Step 3: Assign Daily Focuses
For every basic priority, I assign a daily focus. These are areas I need to spotlight, but not every day. I don’t always get to them, but giving them specific days makes me more likely to work on them.
Note: An upright line indicates that the next focus on a line belongs in a subsequent week. For example, on Mondays I concentrate on education one week, conference tasks the next.
Writing Focus Tasks
Monday: Education | Conferences
Tuesday: Book Promotion
Wednesday: Graphics Production | Book Production | Design | Videos
Thursday: Author Platform | Live Write Breathe Growth
Friday: My Author Website | Live Write Breathe Website
Saturday: Plan Research Trips | Make Retreat Plans
Sunday: Office Design, Decluttering, and Organizing
Household Focus Tasks
Monday: Homeschool Planning
Tuesday: Homesteading Lifestyle Goals | Garden Planning
Wednesday: Home Decluttering and Organizing
Thursday: Meal Planning | Potted Plant Care | Household Desk Work | Mending Requests
Friday: Clean House
Saturday: Run Errands and Gardening | Household Maintenance and Gardening
Sunday: Stay at Home | Visit Friends and Family | Go on an Outing | Plan Vacations
Personal Focus Tasks
Tuesday: Library or Bookstore
Wednesday: Read for Pleasure
Friday: Visit with Family
Sunday: Video with Husband or Whole Family
Step 4: Review Your Progress
It’s one thing to project how you will spend your time and another to keep to the schedule you plan. Life happens, and you have to adjust. I record how I really spend my time in a running diary below my projected schedule. I note any hindrances that prevented me from adhering to my schedule. In the past week, to give you an example, I dealt with a power outage, the inability to focus, and a headache. Knowing what stops me from attaining my daily goals helps me take steps to avoid future problems.
If upon reviewing my diary, I discover a solution for a hindrance, I write it in a notes section at the back of my planner. After I lost time due to a power outage, I entered a note that we need to install a generator.
Final Thoughts From Janalyn
I’ve learned that pairing writing breaks with a mindless task like folding laundry, doing dishes, or taking out the trash keeps me from losing the thread of my story.

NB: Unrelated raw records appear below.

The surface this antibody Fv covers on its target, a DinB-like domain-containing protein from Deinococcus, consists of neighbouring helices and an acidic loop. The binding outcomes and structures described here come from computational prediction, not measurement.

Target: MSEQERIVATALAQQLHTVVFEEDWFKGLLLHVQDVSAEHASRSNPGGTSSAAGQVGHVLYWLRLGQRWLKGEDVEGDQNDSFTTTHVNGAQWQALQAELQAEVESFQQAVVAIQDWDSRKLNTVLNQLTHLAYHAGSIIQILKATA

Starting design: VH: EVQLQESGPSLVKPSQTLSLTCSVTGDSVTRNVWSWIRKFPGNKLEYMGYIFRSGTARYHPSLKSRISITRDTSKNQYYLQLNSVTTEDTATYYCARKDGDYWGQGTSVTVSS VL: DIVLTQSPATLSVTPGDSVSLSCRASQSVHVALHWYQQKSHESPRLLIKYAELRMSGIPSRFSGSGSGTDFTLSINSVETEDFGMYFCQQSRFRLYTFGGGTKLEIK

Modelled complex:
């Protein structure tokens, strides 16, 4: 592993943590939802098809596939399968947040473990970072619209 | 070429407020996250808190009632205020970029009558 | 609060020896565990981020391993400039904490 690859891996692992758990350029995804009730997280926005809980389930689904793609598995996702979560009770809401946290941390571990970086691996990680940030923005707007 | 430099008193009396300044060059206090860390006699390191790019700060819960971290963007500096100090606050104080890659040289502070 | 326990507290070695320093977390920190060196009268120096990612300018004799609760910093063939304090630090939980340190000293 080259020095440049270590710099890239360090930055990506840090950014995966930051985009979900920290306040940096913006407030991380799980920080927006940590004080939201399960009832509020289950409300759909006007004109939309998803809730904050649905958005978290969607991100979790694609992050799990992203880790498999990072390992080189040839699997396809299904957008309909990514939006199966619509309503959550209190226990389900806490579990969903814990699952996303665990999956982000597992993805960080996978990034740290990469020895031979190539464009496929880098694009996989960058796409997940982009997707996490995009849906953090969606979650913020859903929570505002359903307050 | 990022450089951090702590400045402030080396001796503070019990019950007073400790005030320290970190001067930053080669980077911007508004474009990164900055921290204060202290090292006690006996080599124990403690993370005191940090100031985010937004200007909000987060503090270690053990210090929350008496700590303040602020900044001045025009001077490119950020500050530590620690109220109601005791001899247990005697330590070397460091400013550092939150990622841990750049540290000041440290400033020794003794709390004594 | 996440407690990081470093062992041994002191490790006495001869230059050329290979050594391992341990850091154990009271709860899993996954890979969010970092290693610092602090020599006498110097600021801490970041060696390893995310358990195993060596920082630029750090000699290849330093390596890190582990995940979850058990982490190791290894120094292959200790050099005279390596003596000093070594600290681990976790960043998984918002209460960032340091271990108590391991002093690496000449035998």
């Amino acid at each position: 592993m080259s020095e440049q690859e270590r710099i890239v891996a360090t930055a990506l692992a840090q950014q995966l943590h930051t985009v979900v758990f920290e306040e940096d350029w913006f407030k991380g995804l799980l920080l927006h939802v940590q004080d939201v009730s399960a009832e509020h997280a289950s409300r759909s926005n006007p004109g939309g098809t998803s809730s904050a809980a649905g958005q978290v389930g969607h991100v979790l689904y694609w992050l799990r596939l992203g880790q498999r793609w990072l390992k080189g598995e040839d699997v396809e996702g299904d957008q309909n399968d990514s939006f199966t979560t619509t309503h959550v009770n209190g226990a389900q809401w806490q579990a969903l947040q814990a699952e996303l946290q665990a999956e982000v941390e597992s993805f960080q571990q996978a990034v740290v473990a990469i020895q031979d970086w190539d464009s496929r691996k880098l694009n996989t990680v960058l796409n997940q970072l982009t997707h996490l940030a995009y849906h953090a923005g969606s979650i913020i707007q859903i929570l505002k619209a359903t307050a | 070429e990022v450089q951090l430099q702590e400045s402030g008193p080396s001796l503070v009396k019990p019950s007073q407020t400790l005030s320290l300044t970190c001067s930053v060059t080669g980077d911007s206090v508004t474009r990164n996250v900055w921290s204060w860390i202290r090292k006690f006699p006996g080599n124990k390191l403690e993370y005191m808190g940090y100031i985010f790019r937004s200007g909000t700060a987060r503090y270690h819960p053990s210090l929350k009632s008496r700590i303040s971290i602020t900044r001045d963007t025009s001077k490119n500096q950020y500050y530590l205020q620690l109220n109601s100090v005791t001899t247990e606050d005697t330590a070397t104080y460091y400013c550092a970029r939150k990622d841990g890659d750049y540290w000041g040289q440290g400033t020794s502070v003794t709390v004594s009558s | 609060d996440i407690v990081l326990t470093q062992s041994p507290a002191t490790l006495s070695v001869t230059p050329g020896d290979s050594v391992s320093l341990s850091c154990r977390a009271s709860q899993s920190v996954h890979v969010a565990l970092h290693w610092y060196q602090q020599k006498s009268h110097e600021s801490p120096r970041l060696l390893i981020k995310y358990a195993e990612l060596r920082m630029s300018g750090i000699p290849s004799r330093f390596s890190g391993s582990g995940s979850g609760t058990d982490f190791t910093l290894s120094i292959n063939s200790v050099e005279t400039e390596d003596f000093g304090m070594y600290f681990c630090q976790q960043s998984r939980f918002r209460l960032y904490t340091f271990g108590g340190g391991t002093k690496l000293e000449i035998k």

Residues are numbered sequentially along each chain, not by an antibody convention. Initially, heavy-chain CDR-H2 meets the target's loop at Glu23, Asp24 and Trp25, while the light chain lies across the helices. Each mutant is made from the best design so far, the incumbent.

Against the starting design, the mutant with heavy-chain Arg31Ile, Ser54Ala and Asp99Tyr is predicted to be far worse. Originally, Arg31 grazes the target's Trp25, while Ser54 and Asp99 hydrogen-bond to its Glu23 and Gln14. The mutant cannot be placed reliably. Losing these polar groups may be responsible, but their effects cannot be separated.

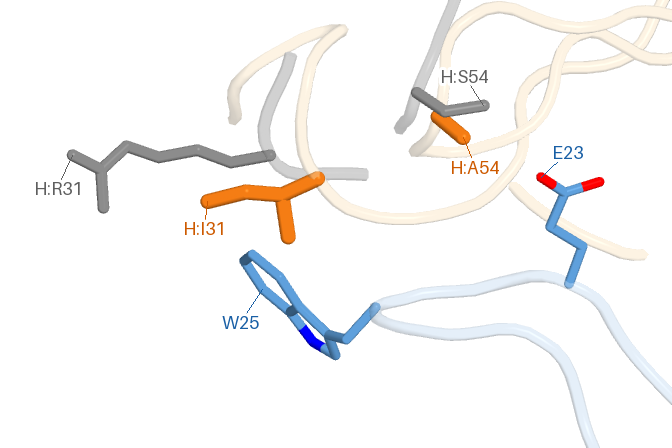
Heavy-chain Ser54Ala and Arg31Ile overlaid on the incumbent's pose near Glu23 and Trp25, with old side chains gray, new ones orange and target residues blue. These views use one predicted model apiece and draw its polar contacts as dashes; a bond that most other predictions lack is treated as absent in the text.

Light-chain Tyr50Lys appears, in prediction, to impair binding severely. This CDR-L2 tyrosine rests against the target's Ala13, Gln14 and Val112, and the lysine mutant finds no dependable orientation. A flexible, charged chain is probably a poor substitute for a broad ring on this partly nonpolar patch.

I also need these breaks for my mind to rest.
While relaxed, the perfect solution to a plot problem often presents itself. A clever turn of phrase I would never have thought of otherwise pops into my head. Taking periodic breaks is essential to avoid developing deep vein thrombosis from prolonged sitting. Whether or not you wind up with that illness, it’s simply not healthy to remain seated while staring at a computer screen for that long a time. That’s one reason I use dictation, so I can record my stories somewhere other than in front of a computer. In fact, I dictated this blog post while lying down resting.
I hope I’ve given you some ideas from the way I organize my schedule to help you find solutions of your own. Let me know if you have any questions or comments on what I do. I love hearing from you!